## EXERCISE DETAILS
Check every line of the material below for "from". Give the number of lines that have it, and only that.

## EXERCISE MATERIAL
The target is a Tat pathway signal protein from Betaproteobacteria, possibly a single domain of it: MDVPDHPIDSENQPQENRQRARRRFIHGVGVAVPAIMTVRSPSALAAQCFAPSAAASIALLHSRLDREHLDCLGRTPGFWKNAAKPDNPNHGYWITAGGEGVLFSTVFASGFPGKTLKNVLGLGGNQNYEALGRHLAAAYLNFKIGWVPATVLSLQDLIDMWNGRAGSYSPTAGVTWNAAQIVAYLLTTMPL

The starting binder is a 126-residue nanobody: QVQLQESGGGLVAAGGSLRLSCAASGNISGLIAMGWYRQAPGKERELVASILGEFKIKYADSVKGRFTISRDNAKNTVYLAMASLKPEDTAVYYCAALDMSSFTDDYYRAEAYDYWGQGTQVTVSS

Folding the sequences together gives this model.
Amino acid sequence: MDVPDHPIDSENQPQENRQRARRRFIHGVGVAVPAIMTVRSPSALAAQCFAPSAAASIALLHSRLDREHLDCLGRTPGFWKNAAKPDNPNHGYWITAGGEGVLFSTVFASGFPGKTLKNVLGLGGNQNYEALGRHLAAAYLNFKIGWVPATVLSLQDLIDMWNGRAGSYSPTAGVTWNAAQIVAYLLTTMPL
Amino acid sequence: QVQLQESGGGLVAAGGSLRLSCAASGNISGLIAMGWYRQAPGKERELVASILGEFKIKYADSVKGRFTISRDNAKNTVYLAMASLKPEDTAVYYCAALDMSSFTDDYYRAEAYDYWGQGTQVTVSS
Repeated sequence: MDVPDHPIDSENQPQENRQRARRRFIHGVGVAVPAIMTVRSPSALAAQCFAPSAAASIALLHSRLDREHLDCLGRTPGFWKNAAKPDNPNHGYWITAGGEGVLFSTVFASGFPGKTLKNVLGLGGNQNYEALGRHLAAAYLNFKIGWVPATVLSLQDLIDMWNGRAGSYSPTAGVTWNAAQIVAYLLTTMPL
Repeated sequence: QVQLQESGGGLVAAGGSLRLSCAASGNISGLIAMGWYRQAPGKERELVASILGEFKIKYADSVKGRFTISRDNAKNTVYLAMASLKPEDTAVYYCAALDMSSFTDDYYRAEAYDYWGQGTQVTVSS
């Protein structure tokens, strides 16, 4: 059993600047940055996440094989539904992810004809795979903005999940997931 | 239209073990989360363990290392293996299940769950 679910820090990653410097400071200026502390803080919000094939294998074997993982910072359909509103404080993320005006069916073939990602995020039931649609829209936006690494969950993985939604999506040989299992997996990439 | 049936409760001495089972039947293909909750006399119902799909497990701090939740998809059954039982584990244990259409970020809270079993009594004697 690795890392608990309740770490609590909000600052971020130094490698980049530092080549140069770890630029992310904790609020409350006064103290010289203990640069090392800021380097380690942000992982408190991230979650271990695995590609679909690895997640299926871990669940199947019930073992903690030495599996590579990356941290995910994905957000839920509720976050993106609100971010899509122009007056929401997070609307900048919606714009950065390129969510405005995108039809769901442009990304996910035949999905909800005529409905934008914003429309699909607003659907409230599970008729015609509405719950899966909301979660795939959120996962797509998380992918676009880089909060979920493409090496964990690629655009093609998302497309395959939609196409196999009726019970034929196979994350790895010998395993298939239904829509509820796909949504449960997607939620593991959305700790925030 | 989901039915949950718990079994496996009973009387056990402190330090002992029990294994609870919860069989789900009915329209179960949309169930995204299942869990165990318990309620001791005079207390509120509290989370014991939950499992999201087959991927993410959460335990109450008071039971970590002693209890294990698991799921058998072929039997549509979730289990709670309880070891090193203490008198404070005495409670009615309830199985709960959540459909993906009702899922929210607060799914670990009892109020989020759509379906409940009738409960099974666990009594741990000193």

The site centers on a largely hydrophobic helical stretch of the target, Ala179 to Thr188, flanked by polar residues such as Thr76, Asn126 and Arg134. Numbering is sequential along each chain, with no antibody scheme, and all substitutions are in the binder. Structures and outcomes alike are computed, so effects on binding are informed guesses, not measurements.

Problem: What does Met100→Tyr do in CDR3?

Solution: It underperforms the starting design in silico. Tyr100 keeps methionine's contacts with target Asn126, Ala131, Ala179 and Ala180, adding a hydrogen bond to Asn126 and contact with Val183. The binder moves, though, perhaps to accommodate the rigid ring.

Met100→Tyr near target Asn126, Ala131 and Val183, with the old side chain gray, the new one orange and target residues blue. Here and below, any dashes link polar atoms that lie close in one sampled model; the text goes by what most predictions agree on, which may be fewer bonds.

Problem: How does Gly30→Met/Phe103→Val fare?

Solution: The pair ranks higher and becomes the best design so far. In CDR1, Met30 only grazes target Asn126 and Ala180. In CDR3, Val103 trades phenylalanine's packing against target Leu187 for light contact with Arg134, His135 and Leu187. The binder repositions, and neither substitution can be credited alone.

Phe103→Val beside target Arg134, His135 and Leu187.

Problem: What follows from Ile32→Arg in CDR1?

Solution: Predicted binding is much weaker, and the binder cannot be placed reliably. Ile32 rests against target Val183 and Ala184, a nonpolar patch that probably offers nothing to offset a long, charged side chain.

## WRITTEN REPLY
2